* WHAT YOU NEED TO DO *
Somewhere below is a line with "R6->Y with target Y6, E13, F42 and E65." and, later, a line with "L2->Q and R3->S"; repeat those two lines and all the lines between them, exactly as they are.

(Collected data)

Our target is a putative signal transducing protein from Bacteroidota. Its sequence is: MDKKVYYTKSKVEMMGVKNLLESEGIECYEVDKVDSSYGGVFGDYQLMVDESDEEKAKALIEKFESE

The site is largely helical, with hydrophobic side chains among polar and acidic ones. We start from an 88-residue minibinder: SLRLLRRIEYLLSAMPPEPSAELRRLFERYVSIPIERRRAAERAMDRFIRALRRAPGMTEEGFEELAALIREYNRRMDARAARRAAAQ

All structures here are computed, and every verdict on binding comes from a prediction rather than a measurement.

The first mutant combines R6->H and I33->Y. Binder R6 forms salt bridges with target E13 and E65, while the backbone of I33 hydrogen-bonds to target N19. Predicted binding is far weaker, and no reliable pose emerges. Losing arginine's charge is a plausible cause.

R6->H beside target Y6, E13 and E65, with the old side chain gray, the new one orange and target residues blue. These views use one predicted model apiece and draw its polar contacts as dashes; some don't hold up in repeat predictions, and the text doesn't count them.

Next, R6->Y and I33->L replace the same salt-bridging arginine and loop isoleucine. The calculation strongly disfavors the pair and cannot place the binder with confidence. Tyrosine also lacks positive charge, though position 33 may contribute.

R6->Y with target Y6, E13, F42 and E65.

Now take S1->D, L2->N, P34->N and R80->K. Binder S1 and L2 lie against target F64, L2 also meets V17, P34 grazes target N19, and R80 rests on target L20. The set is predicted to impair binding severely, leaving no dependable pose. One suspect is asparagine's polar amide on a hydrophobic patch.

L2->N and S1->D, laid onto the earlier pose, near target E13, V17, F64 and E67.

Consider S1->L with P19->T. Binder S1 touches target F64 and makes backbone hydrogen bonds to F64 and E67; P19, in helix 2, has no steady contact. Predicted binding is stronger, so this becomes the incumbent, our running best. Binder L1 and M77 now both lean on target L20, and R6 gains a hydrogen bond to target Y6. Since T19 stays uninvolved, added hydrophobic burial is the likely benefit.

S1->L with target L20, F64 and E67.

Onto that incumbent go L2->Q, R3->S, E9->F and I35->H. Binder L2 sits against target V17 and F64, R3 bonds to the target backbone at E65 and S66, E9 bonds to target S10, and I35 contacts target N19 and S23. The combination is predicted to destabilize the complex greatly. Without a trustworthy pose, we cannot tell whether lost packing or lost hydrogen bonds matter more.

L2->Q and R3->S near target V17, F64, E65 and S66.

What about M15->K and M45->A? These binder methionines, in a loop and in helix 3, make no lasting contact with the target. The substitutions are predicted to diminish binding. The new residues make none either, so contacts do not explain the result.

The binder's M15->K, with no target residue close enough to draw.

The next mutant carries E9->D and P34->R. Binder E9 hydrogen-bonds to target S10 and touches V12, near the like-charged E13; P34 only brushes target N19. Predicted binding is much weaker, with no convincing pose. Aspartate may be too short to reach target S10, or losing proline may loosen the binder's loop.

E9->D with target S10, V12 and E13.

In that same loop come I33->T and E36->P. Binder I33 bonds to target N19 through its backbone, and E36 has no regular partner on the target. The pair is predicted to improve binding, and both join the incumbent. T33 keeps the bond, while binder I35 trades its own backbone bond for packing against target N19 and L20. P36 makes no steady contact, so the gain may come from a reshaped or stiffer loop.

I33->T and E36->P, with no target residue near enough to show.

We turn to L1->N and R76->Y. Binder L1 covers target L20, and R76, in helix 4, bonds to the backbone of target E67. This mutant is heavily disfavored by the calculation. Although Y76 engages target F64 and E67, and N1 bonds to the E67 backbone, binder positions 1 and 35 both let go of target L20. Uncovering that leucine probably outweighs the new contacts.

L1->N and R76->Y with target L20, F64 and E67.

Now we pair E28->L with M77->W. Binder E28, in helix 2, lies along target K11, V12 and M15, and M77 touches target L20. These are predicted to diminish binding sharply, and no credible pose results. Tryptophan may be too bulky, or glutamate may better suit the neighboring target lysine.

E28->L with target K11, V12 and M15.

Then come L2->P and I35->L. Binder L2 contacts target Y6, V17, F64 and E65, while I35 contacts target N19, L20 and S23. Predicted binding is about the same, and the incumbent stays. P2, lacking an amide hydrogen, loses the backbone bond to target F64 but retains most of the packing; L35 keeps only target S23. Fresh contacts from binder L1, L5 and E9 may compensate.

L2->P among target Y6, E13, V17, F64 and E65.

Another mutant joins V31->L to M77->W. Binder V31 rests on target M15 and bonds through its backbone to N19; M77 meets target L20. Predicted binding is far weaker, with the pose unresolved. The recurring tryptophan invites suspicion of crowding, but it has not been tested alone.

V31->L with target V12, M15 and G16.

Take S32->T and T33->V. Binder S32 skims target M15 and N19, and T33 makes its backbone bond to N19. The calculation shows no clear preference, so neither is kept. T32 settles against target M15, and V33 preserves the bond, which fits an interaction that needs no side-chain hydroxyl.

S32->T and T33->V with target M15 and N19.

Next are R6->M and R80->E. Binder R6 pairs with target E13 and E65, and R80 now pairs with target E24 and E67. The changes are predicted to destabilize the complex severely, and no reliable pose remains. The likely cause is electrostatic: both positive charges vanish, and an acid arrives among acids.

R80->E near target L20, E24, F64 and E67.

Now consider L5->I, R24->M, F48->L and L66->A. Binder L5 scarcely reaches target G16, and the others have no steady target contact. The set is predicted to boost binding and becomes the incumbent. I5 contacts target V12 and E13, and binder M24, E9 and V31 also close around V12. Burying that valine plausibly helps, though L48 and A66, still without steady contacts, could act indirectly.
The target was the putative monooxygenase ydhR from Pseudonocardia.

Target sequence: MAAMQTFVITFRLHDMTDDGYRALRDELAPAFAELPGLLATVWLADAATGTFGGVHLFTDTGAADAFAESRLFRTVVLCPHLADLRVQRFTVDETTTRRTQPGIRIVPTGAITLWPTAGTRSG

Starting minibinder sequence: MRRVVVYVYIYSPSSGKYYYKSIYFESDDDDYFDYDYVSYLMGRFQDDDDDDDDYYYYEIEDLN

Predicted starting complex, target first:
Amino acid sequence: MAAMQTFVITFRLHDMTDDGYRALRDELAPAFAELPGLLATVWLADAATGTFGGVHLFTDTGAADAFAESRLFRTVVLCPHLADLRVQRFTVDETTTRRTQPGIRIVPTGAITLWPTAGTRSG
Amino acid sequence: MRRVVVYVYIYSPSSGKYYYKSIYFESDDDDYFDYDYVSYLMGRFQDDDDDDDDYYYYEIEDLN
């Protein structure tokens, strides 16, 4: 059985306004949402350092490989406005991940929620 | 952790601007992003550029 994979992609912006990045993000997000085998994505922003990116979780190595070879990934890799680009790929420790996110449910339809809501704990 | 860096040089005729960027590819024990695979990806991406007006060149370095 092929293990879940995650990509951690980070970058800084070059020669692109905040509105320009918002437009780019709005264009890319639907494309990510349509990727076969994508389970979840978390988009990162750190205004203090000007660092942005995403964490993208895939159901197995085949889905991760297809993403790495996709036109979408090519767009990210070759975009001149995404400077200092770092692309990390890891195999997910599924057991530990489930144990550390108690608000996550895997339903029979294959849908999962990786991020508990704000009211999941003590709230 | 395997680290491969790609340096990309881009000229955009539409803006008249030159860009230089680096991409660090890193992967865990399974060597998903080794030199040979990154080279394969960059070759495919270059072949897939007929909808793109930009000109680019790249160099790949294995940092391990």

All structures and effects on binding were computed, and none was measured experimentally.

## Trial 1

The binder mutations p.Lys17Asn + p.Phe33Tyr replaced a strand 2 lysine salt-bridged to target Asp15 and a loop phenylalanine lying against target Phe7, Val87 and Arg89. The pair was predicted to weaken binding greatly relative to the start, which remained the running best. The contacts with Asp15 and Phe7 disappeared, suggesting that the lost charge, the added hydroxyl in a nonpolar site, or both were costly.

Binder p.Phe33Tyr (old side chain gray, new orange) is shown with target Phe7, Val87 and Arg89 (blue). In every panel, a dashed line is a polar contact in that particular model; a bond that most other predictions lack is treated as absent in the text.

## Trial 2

* RESULT OF THIS TASK *
R6->Y with target Y6, E13, F42 and E65.

Now take S1->D, L2->N, P34->N and R80->K. Binder S1 and L2 lie against target F64, L2 also meets V17, P34 grazes target N19, and R80 rests on target L20. The set is predicted to impair binding severely, leaving no dependable pose. One suspect is asparagine's polar amide on a hydrophobic patch.

L2->N and S1->D, laid onto the earlier pose, near target E13, V17, F64 and E67.

Consider S1->L with P19->T. Binder S1 touches target F64 and makes backbone hydrogen bonds to F64 and E67; P19, in helix 2, has no steady contact. Predicted binding is stronger, so this becomes the incumbent, our running best. Binder L1 and M77 now both lean on target L20, and R6 gains a hydrogen bond to target Y6. Since T19 stays uninvolved, added hydrophobic burial is the likely benefit.

S1->L with target L20, F64 and E67.

Onto that incumbent go L2->Q, R3->S, E9->F and I35->H. Binder L2 sits against target V17 and F64, R3 bonds to the target backbone at E65 and S66, E9 bonds to target S10, and I35 contacts target N19 and S23. The combination is predicted to destabilize the complex greatly. Without a trustworthy pose, we cannot tell whether lost packing or lost hydrogen bonds matter more.

L2->Q and R3->S near target V17, F64, E65 and S66.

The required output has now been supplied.